Data under study Block Start

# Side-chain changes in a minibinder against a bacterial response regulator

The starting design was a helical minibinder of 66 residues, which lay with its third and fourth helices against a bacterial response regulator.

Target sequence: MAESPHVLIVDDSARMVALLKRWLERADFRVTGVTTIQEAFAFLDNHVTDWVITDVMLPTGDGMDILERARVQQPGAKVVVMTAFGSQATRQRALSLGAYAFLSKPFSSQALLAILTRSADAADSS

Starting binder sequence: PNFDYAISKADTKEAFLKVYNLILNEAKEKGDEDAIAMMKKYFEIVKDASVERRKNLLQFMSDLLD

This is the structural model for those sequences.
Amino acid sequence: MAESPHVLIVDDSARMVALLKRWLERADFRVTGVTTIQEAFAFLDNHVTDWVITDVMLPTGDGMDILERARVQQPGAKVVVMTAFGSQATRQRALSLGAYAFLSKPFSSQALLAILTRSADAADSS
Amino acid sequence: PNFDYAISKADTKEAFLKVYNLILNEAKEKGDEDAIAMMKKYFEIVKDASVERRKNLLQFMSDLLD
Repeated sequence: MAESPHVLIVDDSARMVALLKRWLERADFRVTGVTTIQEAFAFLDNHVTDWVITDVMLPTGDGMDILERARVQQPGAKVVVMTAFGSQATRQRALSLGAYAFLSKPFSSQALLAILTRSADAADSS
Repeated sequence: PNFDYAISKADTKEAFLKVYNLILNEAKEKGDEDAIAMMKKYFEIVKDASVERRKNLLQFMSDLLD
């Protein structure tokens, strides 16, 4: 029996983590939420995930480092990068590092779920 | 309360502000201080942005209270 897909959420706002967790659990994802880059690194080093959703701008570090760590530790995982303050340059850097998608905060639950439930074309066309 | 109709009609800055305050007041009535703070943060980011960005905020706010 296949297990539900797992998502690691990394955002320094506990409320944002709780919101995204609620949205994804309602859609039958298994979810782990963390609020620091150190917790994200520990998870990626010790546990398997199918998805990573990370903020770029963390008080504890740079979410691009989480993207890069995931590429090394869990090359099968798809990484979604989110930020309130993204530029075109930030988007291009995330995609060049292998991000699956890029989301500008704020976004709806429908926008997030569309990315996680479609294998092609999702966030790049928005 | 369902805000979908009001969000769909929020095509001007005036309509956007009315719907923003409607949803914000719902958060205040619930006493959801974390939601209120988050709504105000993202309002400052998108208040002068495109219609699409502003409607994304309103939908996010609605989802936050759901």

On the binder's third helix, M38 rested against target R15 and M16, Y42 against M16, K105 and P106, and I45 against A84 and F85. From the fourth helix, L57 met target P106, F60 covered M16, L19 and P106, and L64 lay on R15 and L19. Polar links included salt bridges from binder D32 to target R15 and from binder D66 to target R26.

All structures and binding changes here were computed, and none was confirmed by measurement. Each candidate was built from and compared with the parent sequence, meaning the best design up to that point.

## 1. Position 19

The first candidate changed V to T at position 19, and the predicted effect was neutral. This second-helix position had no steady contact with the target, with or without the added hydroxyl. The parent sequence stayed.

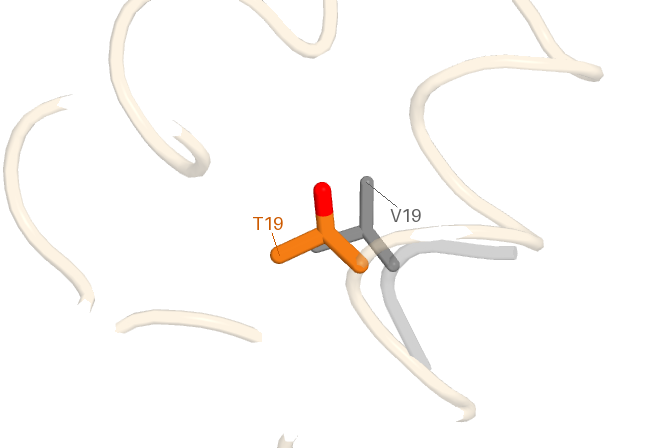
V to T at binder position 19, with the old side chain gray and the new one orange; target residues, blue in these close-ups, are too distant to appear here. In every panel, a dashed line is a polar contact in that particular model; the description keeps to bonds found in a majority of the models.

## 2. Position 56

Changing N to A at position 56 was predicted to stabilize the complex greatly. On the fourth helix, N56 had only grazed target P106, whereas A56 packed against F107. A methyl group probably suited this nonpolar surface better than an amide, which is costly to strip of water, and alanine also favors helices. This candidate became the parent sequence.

Data under study Block End
Data under study Block Start

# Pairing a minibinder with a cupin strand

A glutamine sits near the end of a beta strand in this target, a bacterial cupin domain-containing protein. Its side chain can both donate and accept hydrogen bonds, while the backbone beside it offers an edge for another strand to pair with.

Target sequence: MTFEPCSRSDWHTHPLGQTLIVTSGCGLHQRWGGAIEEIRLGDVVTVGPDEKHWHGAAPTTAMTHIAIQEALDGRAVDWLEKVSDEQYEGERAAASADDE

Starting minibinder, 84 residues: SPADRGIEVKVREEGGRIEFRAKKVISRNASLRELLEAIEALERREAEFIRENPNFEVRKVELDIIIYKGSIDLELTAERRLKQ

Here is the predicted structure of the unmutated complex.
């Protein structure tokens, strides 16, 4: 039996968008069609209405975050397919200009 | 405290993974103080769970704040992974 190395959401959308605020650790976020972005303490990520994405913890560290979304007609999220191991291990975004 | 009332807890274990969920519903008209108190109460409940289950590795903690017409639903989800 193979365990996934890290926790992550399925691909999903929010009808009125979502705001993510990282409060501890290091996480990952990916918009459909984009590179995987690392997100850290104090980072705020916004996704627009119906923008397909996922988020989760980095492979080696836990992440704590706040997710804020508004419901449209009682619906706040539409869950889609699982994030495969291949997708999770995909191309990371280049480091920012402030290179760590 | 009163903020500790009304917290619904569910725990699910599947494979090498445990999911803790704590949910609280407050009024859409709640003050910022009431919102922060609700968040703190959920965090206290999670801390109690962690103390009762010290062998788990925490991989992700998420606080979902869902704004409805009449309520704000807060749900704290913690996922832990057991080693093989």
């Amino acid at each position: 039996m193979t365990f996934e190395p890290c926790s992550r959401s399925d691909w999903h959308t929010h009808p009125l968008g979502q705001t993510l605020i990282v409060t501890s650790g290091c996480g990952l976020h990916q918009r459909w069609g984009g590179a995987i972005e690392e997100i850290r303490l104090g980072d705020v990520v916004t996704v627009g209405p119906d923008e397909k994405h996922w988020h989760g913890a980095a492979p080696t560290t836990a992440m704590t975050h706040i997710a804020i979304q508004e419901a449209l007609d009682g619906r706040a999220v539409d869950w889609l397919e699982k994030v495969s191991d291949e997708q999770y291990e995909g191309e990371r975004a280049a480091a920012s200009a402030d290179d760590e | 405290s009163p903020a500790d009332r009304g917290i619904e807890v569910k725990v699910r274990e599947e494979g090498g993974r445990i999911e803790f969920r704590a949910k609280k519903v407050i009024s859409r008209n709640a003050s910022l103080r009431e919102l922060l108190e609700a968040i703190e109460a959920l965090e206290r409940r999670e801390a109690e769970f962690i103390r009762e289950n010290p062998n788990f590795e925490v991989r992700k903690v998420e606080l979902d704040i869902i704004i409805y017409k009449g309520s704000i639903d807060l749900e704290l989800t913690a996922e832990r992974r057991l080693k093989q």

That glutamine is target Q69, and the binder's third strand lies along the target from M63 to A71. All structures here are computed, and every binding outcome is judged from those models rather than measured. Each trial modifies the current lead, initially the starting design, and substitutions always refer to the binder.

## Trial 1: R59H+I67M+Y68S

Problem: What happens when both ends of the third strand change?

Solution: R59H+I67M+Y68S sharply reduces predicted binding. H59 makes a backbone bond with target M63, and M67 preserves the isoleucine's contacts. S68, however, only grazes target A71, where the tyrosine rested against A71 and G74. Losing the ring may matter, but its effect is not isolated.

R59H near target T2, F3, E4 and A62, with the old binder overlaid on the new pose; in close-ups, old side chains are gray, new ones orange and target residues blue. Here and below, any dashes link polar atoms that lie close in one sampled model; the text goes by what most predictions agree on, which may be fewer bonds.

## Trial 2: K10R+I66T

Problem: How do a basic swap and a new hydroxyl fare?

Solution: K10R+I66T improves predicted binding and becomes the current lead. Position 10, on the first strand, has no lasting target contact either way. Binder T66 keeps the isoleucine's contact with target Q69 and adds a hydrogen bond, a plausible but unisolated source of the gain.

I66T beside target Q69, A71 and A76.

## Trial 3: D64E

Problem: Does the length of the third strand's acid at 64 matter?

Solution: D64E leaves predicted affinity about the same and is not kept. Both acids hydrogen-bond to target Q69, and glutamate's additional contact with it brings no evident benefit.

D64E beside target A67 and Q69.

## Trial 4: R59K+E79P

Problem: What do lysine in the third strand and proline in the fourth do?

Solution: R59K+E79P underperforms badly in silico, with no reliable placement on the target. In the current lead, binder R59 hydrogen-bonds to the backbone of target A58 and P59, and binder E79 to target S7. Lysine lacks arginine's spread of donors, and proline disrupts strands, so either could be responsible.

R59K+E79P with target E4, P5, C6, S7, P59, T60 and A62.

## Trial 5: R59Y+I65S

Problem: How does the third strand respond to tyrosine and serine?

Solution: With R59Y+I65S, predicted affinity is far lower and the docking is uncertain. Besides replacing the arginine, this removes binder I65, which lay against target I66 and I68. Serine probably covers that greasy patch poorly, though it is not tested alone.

Data under study Block End

▶ _Action item_
A complete answer reproduces every line of the records in which the word "bonds" occurs.

▶ _Task output_
V to T at binder position 19, with the old side chain gray and the new one orange; target residues, blue in these close-ups, are too distant to appear here. In every panel, a dashed line is a polar contact in that particular model; the description keeps to bonds found in a majority of the models.
A glutamine sits near the end of a beta strand in this target, a bacterial cupin domain-containing protein. Its side chain can both donate and accept hydrogen bonds, while the backbone beside it offers an edge for another strand to pair with.
R59H near target T2, F3, E4 and A62, with the old binder overlaid on the new pose; in close-ups, old side chains are gray, new ones orange and target residues blue. Here and below, any dashes link polar atoms that lie close in one sampled model; the text goes by what most predictions agree on, which may be fewer bonds.
Solution: R59K+E79P underperforms badly in silico, with no reliable placement on the target. In the current lead, binder R59 hydrogen-bonds to the backbone of target A58 and P59, and binder E79 to target S7. Lysine lacks arginine's spread of donors, and proline disrupts strands, so either could be responsible.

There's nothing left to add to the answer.